What needs to be done ::
Repeat the following data exactly, omitting pictures.

★ ★ ★ ★ ★ ★ ★

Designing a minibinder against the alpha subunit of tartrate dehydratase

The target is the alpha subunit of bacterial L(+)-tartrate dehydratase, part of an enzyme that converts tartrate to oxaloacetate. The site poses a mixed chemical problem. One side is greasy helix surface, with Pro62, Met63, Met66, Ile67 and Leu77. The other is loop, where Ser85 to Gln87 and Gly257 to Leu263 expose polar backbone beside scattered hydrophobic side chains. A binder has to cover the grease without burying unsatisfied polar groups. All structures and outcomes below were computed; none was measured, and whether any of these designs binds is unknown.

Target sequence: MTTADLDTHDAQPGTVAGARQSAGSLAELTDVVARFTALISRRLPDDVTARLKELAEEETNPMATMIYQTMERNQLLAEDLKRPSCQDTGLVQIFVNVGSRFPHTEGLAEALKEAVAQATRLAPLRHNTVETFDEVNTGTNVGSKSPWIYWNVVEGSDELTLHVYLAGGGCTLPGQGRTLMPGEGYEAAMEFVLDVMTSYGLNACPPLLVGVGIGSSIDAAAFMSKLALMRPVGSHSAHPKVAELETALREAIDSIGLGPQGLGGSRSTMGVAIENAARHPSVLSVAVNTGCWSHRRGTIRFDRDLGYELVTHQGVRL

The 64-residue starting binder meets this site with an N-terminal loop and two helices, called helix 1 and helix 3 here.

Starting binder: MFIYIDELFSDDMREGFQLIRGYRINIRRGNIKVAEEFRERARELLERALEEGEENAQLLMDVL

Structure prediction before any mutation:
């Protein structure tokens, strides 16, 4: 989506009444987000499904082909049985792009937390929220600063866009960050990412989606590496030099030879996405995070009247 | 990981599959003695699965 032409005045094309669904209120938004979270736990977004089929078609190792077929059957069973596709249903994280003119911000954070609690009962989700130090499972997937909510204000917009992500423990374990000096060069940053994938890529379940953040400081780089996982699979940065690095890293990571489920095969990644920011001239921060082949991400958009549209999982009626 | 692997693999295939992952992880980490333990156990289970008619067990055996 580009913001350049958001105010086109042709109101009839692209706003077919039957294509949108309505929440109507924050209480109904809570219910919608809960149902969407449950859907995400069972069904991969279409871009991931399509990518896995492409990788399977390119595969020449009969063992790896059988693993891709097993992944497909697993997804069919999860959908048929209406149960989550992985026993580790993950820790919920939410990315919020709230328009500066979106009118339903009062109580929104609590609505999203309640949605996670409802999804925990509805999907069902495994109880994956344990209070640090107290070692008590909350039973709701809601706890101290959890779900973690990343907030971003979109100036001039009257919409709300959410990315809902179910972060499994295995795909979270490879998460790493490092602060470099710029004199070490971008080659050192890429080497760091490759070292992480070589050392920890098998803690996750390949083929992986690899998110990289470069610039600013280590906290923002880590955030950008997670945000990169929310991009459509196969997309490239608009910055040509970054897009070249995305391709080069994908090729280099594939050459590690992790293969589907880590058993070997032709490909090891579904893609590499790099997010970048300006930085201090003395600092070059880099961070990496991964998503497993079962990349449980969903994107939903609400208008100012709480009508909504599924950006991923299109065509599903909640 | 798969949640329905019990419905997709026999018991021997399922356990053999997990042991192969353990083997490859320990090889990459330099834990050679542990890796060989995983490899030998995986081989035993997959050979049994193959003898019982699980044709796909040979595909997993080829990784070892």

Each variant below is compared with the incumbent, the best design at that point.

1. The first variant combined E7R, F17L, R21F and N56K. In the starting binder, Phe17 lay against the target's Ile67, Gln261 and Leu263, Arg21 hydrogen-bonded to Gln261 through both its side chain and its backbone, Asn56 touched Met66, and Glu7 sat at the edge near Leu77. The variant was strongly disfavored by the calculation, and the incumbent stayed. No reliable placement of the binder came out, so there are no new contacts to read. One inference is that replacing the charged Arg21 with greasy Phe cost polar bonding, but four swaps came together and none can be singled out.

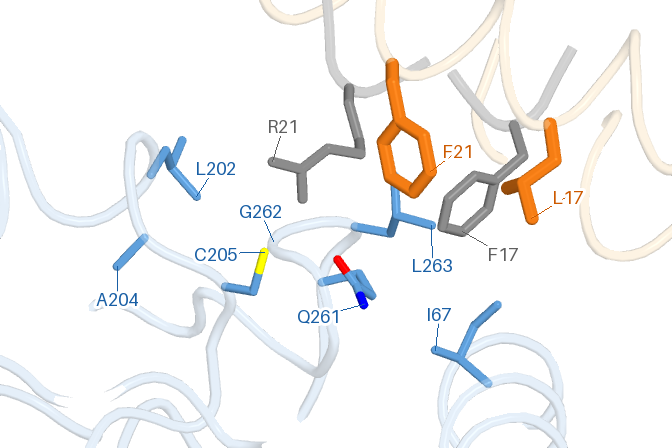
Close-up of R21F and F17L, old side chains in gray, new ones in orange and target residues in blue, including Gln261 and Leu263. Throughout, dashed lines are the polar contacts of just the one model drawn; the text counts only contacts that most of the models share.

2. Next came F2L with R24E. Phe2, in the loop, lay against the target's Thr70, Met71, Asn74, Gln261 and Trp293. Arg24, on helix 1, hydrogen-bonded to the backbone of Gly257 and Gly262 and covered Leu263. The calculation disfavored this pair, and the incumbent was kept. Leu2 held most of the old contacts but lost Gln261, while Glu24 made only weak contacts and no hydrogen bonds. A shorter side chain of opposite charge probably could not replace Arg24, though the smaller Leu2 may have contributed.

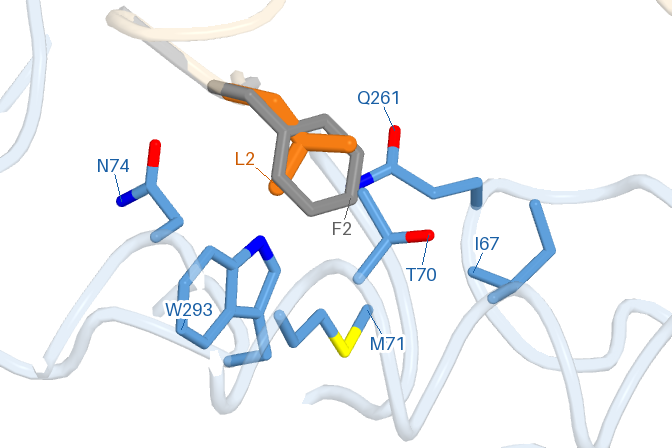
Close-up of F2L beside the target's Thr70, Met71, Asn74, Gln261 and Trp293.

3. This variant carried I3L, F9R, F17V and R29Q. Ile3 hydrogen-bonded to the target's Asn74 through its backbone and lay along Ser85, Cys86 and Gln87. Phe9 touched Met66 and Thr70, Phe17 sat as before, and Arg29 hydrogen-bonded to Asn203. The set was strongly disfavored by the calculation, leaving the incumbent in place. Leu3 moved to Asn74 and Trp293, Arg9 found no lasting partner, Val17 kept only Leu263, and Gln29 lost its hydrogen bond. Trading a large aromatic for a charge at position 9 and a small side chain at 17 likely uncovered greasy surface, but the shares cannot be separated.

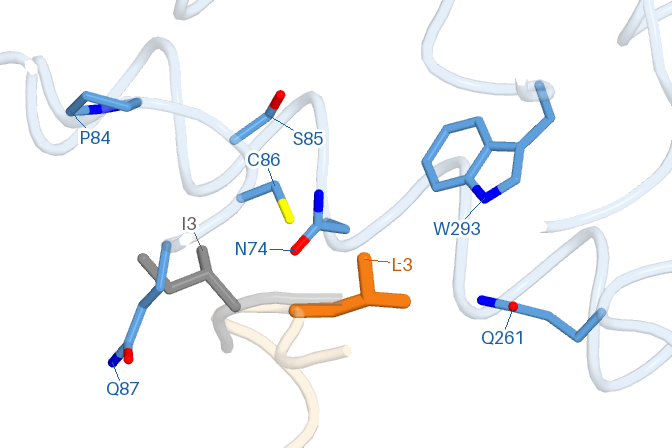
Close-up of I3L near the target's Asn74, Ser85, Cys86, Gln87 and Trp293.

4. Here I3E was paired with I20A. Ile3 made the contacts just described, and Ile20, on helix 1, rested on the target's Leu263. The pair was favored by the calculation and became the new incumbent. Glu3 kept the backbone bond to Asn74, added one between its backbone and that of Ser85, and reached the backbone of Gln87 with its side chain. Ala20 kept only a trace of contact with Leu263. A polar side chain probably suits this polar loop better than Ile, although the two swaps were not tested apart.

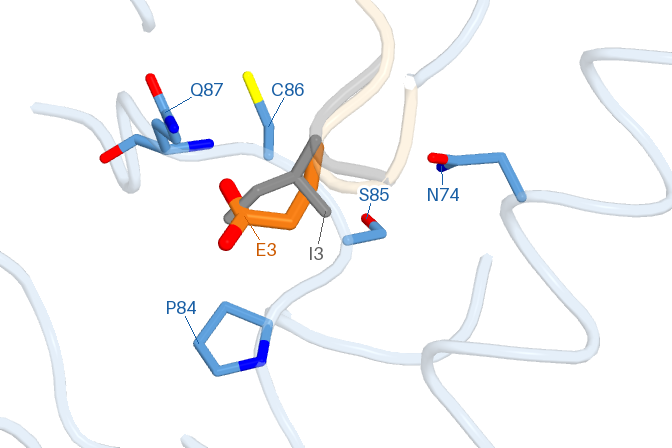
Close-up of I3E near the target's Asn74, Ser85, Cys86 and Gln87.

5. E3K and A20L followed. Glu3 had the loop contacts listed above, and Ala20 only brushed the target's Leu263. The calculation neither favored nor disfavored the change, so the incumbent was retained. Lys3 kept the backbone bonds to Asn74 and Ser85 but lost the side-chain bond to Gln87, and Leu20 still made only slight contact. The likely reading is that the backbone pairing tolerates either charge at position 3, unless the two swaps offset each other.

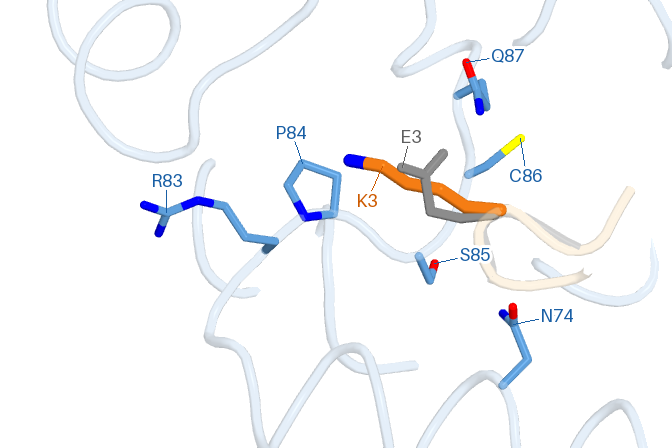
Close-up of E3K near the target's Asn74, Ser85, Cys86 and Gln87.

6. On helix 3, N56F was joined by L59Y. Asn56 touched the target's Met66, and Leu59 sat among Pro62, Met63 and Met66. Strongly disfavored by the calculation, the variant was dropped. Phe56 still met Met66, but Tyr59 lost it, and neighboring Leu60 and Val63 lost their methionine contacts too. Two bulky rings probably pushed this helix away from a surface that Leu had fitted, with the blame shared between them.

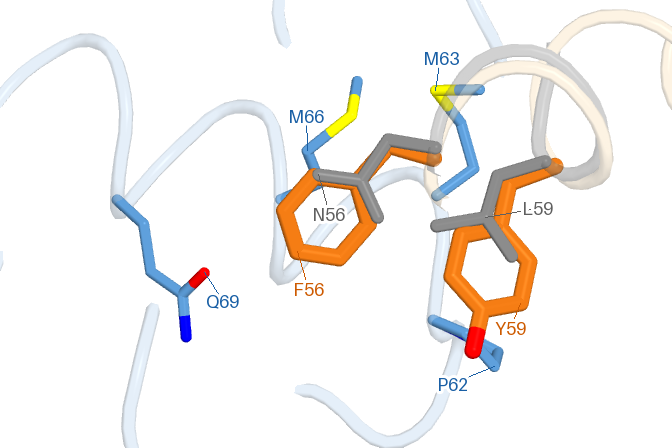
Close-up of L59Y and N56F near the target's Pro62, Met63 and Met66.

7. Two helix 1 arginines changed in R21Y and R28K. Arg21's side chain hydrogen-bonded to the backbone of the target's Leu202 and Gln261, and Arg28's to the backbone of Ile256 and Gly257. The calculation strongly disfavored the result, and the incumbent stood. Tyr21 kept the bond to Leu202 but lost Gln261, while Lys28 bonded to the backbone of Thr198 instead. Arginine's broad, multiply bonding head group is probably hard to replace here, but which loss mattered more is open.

★ ★ ★ ★ ★ ★ ★

Completed exercise ::
Designing a minibinder against the alpha subunit of tartrate dehydratase

The target is the alpha subunit of bacterial L(+)-tartrate dehydratase, part of an enzyme that converts tartrate to oxaloacetate. The site poses a mixed chemical problem. One side is greasy helix surface, with Pro62, Met63, Met66, Ile67 and Leu77. The other is loop, where Ser85 to Gln87 and Gly257 to Leu263 expose polar backbone beside scattered hydrophobic side chains. A binder has to cover the grease without burying unsatisfied polar groups. All structures and outcomes below were computed; none was measured, and whether any of these designs binds is unknown.

Target sequence: MTTADLDTHDAQPGTVAGARQSAGSLAELTDVVARFTALISRRLPDDVTARLKELAEEETNPMATMIYQTMERNQLLAEDLKRPSCQDTGLVQIFVNVGSRFPHTEGLAEALKEAVAQATRLAPLRHNTVETFDEVNTGTNVGSKSPWIYWNVVEGSDELTLHVYLAGGGCTLPGQGRTLMPGEGYEAAMEFVLDVMTSYGLNACPPLLVGVGIGSSIDAAAFMSKLALMRPVGSHSAHPKVAELETALREAIDSIGLGPQGLGGSRSTMGVAIENAARHPSVLSVAVNTGCWSHRRGTIRFDRDLGYELVTHQGVRL

The 64-residue starting binder meets this site with an N-terminal loop and two helices, called helix 1 and helix 3 here.

Starting binder: MFIYIDELFSDDMREGFQLIRGYRINIRRGNIKVAEEFRERARELLERALEEGEENAQLLMDVL

Structure prediction before any mutation:
């Protein structure tokens, strides 16, 4: 989506009444987000499904082909049985792009937390929220600063866009960050990412989606590496030099030879996405995070009247 | 990981599959003695699965 032409005045094309669904209120938004979270736990977004089929078609190792077929059957069973596709249903994280003119911000954070609690009962989700130090499972997937909510204000917009992500423990374990000096060069940053994938890529379940953040400081780089996982699979940065690095890293990571489920095969990644920011001239921060082949991400958009549209999982009626 | 692997693999295939992952992880980490333990156990289970008619067990055996 580009913001350049958001105010086109042709109101009839692209706003077919039957294509949108309505929440109507924050209480109904809570219910919608809960149902969407449950859907995400069972069904991969279409871009991931399509990518896995492409990788399977390119595969020449009969063992790896059988693993891709097993992944497909697993997804069919999860959908048929209406149960989550992985026993580790993950820790919920939410990315919020709230328009500066979106009118339903009062109580929104609590609505999203309640949605996670409802999804925990509805999907069902495994109880994956344990209070640090107290070692008590909350039973709701809601706890101290959890779900973690990343907030971003979109100036001039009257919409709300959410990315809902179910972060499994295995795909979270490879998460790493490092602060470099710029004199070490971008080659050192890429080497760091490759070292992480070589050392920890098998803690996750390949083929992986690899998110990289470069610039600013280590906290923002880590955030950008997670945000990169929310991009459509196969997309490239608009910055040509970054897009070249995305391709080069994908090729280099594939050459590690992790293969589907880590058993070997032709490909090891579904893609590499790099997010970048300006930085201090003395600092070059880099961070990496991964998503497993079962990349449980969903994107939903609400208008100012709480009508909504599924950006991923299109065509599903909640 | 798969949640329905019990419905997709026999018991021997399922356990053999997990042991192969353990083997490859320990090889990459330099834990050679542990890796060989995983490899030998995986081989035993997959050979049994193959003898019982699980044709796909040979595909997993080829990784070892």

Each variant below is compared with the incumbent, the best design at that point.

1. The first variant combined E7R, F17L, R21F and N56K. In the starting binder, Phe17 lay against the target's Ile67, Gln261 and Leu263, Arg21 hydrogen-bonded to Gln261 through both its side chain and its backbone, Asn56 touched Met66, and Glu7 sat at the edge near Leu77. The variant was strongly disfavored by the calculation, and the incumbent stayed. No reliable placement of the binder came out, so there are no new contacts to read. One inference is that replacing the charged Arg21 with greasy Phe cost polar bonding, but four swaps came together and none can be singled out.

Close-up of R21F and F17L, old side chains in gray, new ones in orange and target residues in blue, including Gln261 and Leu263. Throughout, dashed lines are the polar contacts of just the one model drawn; the text counts only contacts that most of the models share.

2. Next came F2L with R24E. Phe2, in the loop, lay against the target's Thr70, Met71, Asn74, Gln261 and Trp293. Arg24, on helix 1, hydrogen-bonded to the backbone of Gly257 and Gly262 and covered Leu263. The calculation disfavored this pair, and the incumbent was kept. Leu2 held most of the old contacts but lost Gln261, while Glu24 made only weak contacts and no hydrogen bonds. A shorter side chain of opposite charge probably could not replace Arg24, though the smaller Leu2 may have contributed.

Close-up of F2L beside the target's Thr70, Met71, Asn74, Gln261 and Trp293.

3. This variant carried I3L, F9R, F17V and R29Q. Ile3 hydrogen-bonded to the target's Asn74 through its backbone and lay along Ser85, Cys86 and Gln87. Phe9 touched Met66 and Thr70, Phe17 sat as before, and Arg29 hydrogen-bonded to Asn203. The set was strongly disfavored by the calculation, leaving the incumbent in place. Leu3 moved to Asn74 and Trp293, Arg9 found no lasting partner, Val17 kept only Leu263, and Gln29 lost its hydrogen bond. Trading a large aromatic for a charge at position 9 and a small side chain at 17 likely uncovered greasy surface, but the shares cannot be separated.

Close-up of I3L near the target's Asn74, Ser85, Cys86, Gln87 and Trp293.

4. Here I3E was paired with I20A. Ile3 made the contacts just described, and Ile20, on helix 1, rested on the target's Leu263. The pair was favored by the calculation and became the new incumbent. Glu3 kept the backbone bond to Asn74, added one between its backbone and that of Ser85, and reached the backbone of Gln87 with its side chain. Ala20 kept only a trace of contact with Leu263. A polar side chain probably suits this polar loop better than Ile, although the two swaps were not tested apart.

Close-up of I3E near the target's Asn74, Ser85, Cys86 and Gln87.

5. E3K and A20L followed. Glu3 had the loop contacts listed above, and Ala20 only brushed the target's Leu263. The calculation neither favored nor disfavored the change, so the incumbent was retained. Lys3 kept the backbone bonds to Asn74 and Ser85 but lost the side-chain bond to Gln87, and Leu20 still made only slight contact. The likely reading is that the backbone pairing tolerates either charge at position 3, unless the two swaps offset each other.

Close-up of E3K near the target's Asn74, Ser85, Cys86 and Gln87.

6. On helix 3, N56F was joined by L59Y. Asn56 touched the target's Met66, and Leu59 sat among Pro62, Met63 and Met66. Strongly disfavored by the calculation, the variant was dropped. Phe56 still met Met66, but Tyr59 lost it, and neighboring Leu60 and Val63 lost their methionine contacts too. Two bulky rings probably pushed this helix away from a surface that Leu had fitted, with the blame shared between them.

Close-up of L59Y and N56F near the target's Pro62, Met63 and Met66.

7. Two helix 1 arginines changed in R21Y and R28K. Arg21's side chain hydrogen-bonded to the backbone of the target's Leu202 and Gln261, and Arg28's to the backbone of Ile256 and Gly257. The calculation strongly disfavored the result, and the incumbent stood. Tyr21 kept the bond to Leu202 but lost Gln261, while Lys28 bonded to the backbone of Thr198 instead. Arginine's broad, multiply bonding head group is probably hard to replace here, but which loss mattered more is open.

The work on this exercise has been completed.